Het centrale focus in dit ontwerp proces is de interactieve ervaring. Oftewel, zoals Baier benadrukt, entertainment is doel nummer één. In het ontwerp proces staat de ervaring van de speler dus voorop, en de architectuur binnen een game ondersteunt die. 

Een game-developer begint in feite met een zwart gat: een leeg scherm. De gehele omgeving moet ontworpen worden, inclusief het weer, de zon, de zwaartekracht,  de landschappen, de gebouwen en de tussenruimtes.
Architectuur wordt hierbij uiteindelijke narratief ingezet. Ruimtes brengen sfeer over en creëeren de achtergrond maar ook de specifieke spanningspunten voor de actie.
Vaak betekent dit ook dat game architectuur er juist niet nieuw maar oud en versleten moet uitzien (wat meer werk is dan nieuwe gladde oppervlaktes!)

Binnen de grenzen die de opdrachtgever stelt, heeft de game-developer daarmee veel meer vrijheid in het ontwerpen van de omgeving. De voornaamste constraints voor een game developer zijn rekenkracht van de computer en genre-conventies bij de gebruiker. Ontwerpen voor een shooter game betekent rekening houden met de verwachtingen van een gebruiker van een shooter, (vette wapens, spectaculair, realistisch ogend puin) maar tegelijk iets meer bieden dan eerdere games.
Ook bewandelt de speler in een first-person shooter zoals UT3 veelal een afgebakend pad dat gebeurtenissen structureert en een volgorde oplegt. Een effect daarvan dat alleen de ruimten op het afgebakend pad compleet ontworpen hoeven worden, de rest van de architectuur bestaat louter als een soort van Hollywood decor (hoewel de speler daar niks van merkt) . Op dit afgebakend pad is het dus wel aan de game-developer om zo veel mogelijk entertainende gameplay te ontwikkelen.

Om dit soort van intuïtieve logica van de game te testen worden er in de laatste fase ook externen bij betrokken die geen enkele ervaring hebben met het betreffende games genre. Deze testgroep is dus enigszins vergelijkbaar met de klankbordgroep bij de stedenbouwkundige, alhoewel hun invloed op het definitief ontwerp in deze laatste fase een stuk minder groot zal zijn dan bij het stedenbouwkundig proces.

In de afsluitende vragen/discussieronde komt de test procedure specifieker aan bod.
Verschillende game studio’s hebben hiervoor andere proceduren, een het komt ook voor dat er in alle fasen van het  ontwerp getest wordt, op telkens andere dingen.

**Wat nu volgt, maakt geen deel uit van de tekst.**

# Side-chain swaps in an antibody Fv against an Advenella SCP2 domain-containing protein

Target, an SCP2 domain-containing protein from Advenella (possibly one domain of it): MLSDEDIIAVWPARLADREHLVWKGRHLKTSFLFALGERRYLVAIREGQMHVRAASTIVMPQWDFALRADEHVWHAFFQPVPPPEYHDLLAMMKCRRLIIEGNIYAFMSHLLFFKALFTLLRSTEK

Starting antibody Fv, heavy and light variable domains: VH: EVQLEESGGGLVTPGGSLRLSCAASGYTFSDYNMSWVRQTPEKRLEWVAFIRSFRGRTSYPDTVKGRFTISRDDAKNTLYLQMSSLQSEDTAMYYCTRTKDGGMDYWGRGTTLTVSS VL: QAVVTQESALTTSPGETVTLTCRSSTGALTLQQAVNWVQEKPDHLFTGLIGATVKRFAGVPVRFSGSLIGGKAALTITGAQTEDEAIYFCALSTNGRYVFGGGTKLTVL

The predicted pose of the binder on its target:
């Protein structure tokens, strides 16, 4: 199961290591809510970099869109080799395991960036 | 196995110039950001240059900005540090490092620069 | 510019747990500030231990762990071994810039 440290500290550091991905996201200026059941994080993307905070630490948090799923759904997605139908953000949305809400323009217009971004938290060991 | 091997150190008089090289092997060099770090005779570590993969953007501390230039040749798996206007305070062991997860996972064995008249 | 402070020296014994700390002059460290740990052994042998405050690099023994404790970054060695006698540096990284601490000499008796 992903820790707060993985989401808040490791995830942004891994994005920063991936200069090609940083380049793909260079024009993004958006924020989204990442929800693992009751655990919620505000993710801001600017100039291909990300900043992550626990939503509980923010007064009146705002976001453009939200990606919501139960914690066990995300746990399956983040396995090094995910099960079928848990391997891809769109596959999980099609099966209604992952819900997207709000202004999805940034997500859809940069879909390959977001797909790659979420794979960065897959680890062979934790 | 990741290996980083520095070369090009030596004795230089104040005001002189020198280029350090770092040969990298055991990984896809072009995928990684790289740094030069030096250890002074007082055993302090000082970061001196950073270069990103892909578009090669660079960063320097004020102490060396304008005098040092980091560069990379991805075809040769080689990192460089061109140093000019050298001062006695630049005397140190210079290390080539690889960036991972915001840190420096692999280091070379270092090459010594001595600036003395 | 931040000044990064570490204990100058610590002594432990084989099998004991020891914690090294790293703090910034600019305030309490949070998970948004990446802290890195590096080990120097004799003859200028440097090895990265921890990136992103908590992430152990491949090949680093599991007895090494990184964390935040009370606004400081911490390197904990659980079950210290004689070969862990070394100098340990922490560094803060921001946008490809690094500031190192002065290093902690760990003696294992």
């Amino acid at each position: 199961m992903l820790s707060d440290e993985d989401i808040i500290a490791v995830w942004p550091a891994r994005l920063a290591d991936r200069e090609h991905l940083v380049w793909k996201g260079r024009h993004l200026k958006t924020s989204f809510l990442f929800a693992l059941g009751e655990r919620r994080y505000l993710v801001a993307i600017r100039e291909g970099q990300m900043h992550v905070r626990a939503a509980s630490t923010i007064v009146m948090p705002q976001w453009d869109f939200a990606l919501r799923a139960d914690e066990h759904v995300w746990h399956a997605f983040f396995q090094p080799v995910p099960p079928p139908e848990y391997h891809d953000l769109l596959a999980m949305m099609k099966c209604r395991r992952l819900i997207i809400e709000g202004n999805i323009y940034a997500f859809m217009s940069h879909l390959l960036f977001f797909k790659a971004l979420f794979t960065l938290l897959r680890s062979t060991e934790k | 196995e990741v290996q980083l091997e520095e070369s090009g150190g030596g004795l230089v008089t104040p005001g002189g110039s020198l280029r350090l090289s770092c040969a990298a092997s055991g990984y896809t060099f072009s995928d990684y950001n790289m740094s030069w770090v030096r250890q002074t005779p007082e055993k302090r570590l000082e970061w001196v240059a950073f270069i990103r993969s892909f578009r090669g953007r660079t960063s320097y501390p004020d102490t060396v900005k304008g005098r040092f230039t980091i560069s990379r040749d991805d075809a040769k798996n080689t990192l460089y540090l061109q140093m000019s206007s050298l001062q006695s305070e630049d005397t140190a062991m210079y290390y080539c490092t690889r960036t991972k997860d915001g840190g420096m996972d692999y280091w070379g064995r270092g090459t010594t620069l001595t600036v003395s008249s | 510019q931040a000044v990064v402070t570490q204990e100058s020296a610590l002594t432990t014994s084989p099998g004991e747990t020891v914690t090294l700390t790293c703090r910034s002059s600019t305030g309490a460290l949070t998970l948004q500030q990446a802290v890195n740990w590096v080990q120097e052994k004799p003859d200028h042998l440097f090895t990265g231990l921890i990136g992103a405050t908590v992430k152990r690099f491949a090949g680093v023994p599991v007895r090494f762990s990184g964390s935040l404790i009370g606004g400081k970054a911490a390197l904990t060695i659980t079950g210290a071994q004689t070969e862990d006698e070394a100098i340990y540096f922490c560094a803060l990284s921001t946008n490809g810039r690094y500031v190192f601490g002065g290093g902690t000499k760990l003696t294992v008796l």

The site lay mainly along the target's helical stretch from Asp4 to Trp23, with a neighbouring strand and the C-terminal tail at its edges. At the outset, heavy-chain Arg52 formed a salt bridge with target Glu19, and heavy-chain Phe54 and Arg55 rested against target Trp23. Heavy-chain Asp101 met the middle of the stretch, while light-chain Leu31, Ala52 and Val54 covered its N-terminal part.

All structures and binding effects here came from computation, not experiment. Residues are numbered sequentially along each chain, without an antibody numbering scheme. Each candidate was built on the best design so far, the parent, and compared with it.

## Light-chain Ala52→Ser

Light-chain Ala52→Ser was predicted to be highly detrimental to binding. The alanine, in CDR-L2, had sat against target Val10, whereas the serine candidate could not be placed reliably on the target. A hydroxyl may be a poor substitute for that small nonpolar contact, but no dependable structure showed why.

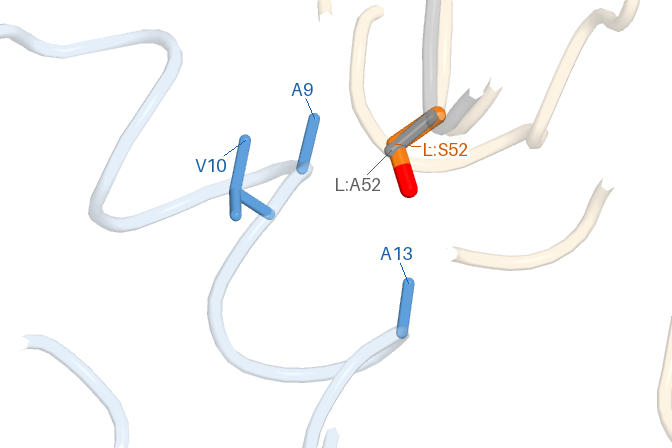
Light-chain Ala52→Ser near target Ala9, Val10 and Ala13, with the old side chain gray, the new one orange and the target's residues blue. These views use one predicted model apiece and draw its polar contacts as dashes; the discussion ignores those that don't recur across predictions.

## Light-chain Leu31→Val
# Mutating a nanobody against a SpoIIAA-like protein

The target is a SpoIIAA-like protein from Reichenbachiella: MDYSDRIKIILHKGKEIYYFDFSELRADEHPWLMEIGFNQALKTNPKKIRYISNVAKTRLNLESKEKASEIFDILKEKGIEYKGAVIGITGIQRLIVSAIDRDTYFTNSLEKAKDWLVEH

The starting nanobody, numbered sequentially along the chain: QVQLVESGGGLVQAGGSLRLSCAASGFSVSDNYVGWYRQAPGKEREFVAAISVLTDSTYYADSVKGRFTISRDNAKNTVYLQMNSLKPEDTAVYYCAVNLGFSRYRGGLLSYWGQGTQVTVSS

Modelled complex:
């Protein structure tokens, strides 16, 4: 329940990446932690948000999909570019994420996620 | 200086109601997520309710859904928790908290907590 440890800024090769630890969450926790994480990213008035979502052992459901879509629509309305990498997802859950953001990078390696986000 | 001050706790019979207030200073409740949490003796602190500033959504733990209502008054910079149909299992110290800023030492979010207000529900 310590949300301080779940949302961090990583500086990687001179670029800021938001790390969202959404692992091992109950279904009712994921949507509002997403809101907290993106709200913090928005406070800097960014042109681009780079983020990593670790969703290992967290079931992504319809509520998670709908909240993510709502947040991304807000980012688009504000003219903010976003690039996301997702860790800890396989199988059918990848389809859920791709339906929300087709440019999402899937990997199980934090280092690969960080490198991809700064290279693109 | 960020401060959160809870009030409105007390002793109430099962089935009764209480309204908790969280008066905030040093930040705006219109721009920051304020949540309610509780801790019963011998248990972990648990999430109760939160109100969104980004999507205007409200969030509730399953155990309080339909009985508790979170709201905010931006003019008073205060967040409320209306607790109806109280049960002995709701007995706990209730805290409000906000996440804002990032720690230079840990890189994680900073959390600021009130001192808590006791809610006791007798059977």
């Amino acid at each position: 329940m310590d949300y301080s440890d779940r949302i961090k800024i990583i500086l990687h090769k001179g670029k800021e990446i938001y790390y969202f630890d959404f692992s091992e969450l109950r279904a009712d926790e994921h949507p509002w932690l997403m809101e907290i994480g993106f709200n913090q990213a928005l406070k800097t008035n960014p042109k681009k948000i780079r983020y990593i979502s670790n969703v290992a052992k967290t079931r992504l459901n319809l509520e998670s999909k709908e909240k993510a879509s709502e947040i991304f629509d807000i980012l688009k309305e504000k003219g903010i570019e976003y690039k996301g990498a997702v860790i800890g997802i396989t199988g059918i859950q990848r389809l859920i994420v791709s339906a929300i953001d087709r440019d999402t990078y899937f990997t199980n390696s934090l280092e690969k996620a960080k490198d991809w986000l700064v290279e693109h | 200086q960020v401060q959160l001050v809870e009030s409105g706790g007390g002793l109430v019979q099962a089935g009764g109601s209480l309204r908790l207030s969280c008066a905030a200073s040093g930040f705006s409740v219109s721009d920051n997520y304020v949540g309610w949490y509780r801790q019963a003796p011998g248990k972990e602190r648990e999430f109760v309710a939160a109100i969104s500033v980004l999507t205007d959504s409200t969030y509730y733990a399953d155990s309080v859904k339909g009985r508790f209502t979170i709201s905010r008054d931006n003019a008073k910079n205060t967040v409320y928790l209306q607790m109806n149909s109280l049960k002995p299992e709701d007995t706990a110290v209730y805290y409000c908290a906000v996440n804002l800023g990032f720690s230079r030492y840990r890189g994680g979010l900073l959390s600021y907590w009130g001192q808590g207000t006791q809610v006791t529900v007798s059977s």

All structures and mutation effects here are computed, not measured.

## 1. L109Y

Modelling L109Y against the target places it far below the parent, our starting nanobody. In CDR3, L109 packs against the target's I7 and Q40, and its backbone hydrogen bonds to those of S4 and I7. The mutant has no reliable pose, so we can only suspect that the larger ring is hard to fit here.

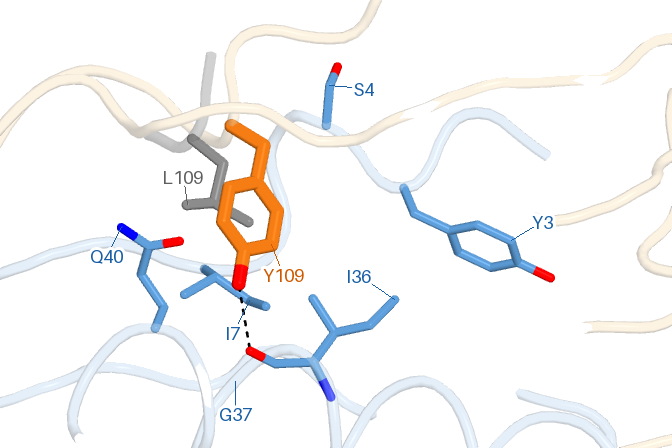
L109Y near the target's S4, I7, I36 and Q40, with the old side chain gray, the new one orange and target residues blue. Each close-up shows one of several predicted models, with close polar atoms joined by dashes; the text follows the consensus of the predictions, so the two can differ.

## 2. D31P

Verder wordt er in de discussie  ingegaan op de overeenkomsten tussen beide praktijken. Naar voren komt dat het bij beide de taak is om de wensen van de ‘consument’ te vertalen. Een andere overeenkomst ligt met name op het gebruik van visualisatietechnieken, een gebied waar beide disciplines elkaar zeker kunnen ondersteunen. Daarnaast vraagt een game-developer zich af of de ontwikkeling van sandbox games (games die virtuele ruimten bevatten die vrij doorkruisd kunnen worden) misschien dichter bij de praktijk van de stedenbouwkundige  benadert - wat Baier beaamt.  In een grote virtuele stad zoals in ‘Grand Theft Auto IV’ is het bijvoorbeeld noodzaak de omgeving te voorzien van bewegwijzering, zodat de speler bijvoorbeeld zijn weg kan vinden naar de snelweg. Baier vat samen:, ‘The bigger the scale of the game world. the more likely that you use knowledge from the real world to create it’.